Futbol, seyircisiz futbol değildir. Karabük de önümüzdeki 3 maçını kendi stadında seyircisiz oynayacak. Seyirciye tribünleri yasaklamak futbola ilginin zaten bittiği bir ülkede çok vahim sonuçlar verecektir. Eren Derdiyok uzatmanın uzatmasında attığı golle Galatasaray’ın derdini bitiremez.
Galatasaray dün başta Riekerink olmak üzere hiçbir futbolseveri tatmin edecek bir performans ortaya koymadı. İlk yarı 4, ikinci yarı ise 3 tane çok önemli gol pozisyonu verdi Karabük’e. Zaten Karabük topu topu 10 kere Galatasaray kalesine indi. Bunların yedisinde gole çok yakın olması sarı-kırmızılı savunmanın henüz bir eşgüdüm içinde olmamasından kaynaklanmaktadır. Bunun en güzel örneği maçın 40. dakikasında Linnes’in neredeyse yaka paça Riekerink tarafından kenara alınmasıdır.
Serdar'ın 84. dakikada kaçırdığı gol akıllara durgunluk verdi. Golü atan Eren Derdiyok’un yedeği İsmail Berk. Yalnızdı. Riekerink bunu görmeli, sırtı dönük kaleye oynayan Eren’e sağdan ve soldan top taşınması gerektiğini görmeli. İşte gol de böyle geldi. ‘Kalbinle’ yaptığın her şey size geri döner. Dün, G.Saray’da kalbiyle oynamayan ve vasatı aşamayan oyuncular vardı. Eren attığı bu golle herkesi kurtardı. Eren’in yanına mutlaka bir golcü daha gerekiyor. Ancak bu asla Yasin olamaz.

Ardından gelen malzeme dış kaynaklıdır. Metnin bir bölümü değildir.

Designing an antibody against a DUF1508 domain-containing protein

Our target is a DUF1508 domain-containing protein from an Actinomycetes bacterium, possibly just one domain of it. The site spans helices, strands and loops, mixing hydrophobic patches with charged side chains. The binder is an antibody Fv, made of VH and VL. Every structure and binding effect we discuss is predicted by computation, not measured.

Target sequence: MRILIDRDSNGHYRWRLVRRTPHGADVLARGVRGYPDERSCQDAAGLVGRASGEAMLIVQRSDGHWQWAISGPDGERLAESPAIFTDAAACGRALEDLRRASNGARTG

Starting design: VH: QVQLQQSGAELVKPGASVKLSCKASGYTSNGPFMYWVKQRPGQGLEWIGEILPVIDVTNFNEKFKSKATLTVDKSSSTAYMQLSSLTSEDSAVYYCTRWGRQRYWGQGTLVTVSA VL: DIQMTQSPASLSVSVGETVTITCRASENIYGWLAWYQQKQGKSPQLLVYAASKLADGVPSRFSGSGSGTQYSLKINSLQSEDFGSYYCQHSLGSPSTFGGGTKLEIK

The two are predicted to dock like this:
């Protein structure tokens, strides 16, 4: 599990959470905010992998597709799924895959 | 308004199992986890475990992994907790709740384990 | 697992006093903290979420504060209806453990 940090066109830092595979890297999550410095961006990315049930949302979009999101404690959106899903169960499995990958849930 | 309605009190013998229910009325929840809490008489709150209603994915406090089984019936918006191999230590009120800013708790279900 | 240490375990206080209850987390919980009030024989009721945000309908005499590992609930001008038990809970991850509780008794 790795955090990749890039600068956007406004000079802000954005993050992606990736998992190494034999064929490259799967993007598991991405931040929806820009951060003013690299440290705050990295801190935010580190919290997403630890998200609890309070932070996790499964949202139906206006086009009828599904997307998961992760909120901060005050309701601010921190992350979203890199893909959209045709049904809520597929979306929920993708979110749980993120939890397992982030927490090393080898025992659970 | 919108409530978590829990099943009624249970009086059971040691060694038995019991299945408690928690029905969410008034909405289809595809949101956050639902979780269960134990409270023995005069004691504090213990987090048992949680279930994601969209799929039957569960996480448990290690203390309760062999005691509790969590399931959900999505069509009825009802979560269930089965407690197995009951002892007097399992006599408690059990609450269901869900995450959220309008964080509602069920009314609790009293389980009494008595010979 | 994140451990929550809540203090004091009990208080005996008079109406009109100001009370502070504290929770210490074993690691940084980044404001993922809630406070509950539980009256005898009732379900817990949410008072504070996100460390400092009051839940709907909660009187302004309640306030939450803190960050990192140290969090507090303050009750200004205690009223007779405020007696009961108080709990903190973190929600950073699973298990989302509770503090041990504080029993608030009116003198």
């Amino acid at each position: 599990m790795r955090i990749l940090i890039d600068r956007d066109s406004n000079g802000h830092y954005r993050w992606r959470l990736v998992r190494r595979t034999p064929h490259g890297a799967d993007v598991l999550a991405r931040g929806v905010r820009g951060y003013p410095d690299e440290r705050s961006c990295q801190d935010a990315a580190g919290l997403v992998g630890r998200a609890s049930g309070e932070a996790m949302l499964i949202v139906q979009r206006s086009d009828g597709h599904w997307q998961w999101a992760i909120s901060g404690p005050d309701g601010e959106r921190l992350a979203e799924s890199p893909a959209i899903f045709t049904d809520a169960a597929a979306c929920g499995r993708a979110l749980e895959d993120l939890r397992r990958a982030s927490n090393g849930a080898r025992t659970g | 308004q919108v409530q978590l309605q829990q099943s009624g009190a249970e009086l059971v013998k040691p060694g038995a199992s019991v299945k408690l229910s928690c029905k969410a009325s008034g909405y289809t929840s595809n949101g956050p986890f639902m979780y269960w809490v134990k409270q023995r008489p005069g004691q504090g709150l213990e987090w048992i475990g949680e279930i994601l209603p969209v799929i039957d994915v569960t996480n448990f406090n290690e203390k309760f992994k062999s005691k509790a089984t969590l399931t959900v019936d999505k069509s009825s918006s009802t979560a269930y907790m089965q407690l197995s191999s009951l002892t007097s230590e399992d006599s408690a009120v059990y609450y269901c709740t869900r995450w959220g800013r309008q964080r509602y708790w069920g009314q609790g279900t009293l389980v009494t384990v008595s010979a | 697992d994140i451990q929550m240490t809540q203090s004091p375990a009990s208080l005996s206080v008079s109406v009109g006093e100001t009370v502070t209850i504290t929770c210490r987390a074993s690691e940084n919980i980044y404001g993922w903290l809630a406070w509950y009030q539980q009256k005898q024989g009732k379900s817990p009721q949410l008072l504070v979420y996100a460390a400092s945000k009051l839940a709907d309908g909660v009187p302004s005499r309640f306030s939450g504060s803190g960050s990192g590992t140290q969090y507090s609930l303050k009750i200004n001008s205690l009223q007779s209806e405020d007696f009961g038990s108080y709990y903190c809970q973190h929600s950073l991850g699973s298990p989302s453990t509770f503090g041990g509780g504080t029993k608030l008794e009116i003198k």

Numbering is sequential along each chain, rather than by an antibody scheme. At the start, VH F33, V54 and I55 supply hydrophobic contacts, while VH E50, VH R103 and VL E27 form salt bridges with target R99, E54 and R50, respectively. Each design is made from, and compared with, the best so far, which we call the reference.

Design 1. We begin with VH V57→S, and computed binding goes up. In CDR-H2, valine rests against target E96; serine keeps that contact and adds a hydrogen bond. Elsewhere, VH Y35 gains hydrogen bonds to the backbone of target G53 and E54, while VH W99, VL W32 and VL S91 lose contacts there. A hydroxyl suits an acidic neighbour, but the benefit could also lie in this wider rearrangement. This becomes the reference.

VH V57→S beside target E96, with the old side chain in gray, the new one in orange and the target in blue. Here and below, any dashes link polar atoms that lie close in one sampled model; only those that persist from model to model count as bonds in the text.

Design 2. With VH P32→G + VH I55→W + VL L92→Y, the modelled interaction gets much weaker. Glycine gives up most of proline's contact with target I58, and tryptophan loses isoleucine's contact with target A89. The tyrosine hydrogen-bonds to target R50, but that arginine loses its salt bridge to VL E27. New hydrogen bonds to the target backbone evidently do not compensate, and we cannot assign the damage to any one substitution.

Riekerink, 40’lı dakikaların başında Lines- Sabri değişikliğine gitti. Bu hamle karşılığını verir gibi oldu, elbette Tolga’nın da hücumda gözükmesi silkinişte rol oynamıştı. Karabük, artık iyice kapanıyor, Galatasaray ise topyekun yükleniyordu. Bruma’nın yerine oyuna giren Yasin kaçırdı, hakem saatine bakıp düdüğünü çalmaya niyetlenirken, gerilerden kopup gelen Chedjou’nun ortasına çok iyi yükselen Eren Derdiyok maçın yazgısını değiştiren isim oldu. Akıllıca bir kafa vuruşu yapmış, Galatasaray’ın sessiz çığlığı olmuştu yeni 9 numara Eren. Daha doğrusu maçı bitirmişti biraz da şansının yardımıyla.

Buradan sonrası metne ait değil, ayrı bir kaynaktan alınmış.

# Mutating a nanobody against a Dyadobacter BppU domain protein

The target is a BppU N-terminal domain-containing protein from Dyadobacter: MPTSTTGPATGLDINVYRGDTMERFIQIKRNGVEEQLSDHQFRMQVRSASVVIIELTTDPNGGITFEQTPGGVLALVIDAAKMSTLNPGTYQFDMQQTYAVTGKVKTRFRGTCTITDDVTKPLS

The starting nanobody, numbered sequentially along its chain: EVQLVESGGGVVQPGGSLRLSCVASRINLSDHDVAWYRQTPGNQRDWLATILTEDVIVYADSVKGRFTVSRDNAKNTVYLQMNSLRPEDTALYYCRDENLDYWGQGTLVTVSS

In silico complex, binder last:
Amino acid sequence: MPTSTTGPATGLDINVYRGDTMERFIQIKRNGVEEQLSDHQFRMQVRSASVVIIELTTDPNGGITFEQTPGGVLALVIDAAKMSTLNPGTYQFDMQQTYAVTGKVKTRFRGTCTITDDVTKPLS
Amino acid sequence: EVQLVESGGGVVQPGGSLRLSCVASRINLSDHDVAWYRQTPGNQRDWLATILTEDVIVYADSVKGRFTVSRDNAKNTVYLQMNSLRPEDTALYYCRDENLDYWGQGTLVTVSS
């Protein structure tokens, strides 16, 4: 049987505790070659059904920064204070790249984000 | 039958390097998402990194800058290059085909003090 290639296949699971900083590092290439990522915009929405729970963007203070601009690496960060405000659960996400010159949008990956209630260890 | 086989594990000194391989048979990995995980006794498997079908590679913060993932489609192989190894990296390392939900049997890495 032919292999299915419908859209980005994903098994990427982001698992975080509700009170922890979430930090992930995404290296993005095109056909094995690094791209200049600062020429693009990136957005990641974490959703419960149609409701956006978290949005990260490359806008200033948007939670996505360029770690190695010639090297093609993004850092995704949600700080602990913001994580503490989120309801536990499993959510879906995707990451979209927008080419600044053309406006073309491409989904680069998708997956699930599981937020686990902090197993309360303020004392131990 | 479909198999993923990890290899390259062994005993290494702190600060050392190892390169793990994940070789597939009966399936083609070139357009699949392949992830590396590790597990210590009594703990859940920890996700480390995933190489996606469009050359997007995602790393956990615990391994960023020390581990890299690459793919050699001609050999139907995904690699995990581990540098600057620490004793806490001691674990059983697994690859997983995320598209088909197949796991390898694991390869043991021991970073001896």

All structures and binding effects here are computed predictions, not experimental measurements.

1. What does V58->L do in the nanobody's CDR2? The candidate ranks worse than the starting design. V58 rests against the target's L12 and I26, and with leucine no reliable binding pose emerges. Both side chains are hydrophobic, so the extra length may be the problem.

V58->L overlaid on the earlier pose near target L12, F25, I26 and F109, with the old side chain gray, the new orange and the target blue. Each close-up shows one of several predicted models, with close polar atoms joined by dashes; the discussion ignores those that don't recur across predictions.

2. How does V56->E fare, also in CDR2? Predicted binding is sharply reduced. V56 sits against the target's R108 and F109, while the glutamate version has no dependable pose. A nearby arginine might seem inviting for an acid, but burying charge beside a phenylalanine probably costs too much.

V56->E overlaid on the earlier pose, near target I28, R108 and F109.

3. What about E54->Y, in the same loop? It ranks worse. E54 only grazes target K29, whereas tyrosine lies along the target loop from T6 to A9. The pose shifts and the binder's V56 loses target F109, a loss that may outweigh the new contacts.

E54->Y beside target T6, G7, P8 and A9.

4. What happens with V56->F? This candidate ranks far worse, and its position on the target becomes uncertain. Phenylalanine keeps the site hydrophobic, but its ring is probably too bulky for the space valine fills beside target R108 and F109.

Haftanın en iyi performanslarından birini mağlup ettiler. Maçın doksan dakikasında Eren Derdiyok'un oyun stiline uygun oynamadılar. Eren Derdiyok oyun kurmakta zorlandığında ona uzun oynayıp indirdiği toplarla ileride pozisyon üretebilecek bir futbolcu. Yine aynı şekilde ona hedef seçip yapılan ortalarda kafa hakimiyetiyle gol vuruşu iyi olan bir futbolcu. Maçın doksan dakikasında bunu hiç denemediler.
İkinci yarı Karabük'ün kişilikli oyunu sürdü ama, G.Saray son saniyede Chedjou-Eren ortaklığıyla gelen müthiş bir kafa golüyle kazandı. Golün santrası dahi yapılmadı. Bu gol Eren açısından çok önemliydi. Eren'in gol sevincinde, haykırarak Allah'a şükretmesinin ardından, boş stat tribünlerine yaptığı "kalp" hareketi ve pası veren Chedjou'nun kramponunu fırçalaması golü kadar güzeldi..
Maçın tecrübeli ismi Bülent Yıldırım; bu tür maçları kariyerinde çok defa yönetmiş bir hakem. Seyircisiz oynanan ve atmosferi yüksek olmayan bu maç, onu bir pozisyon dışında zorlamadı. Rahat tavırları, oyuncularla iletişimi, atletik performansı bu maçtaki artı yönleriydi... Ne var ki, maçın henüz 4. dakikasında Selçuk’un, Serdar Deliktaş’a hareketini değerlendiremedi ve K.Karabükspor’un bir penaltısını atlamış oldu.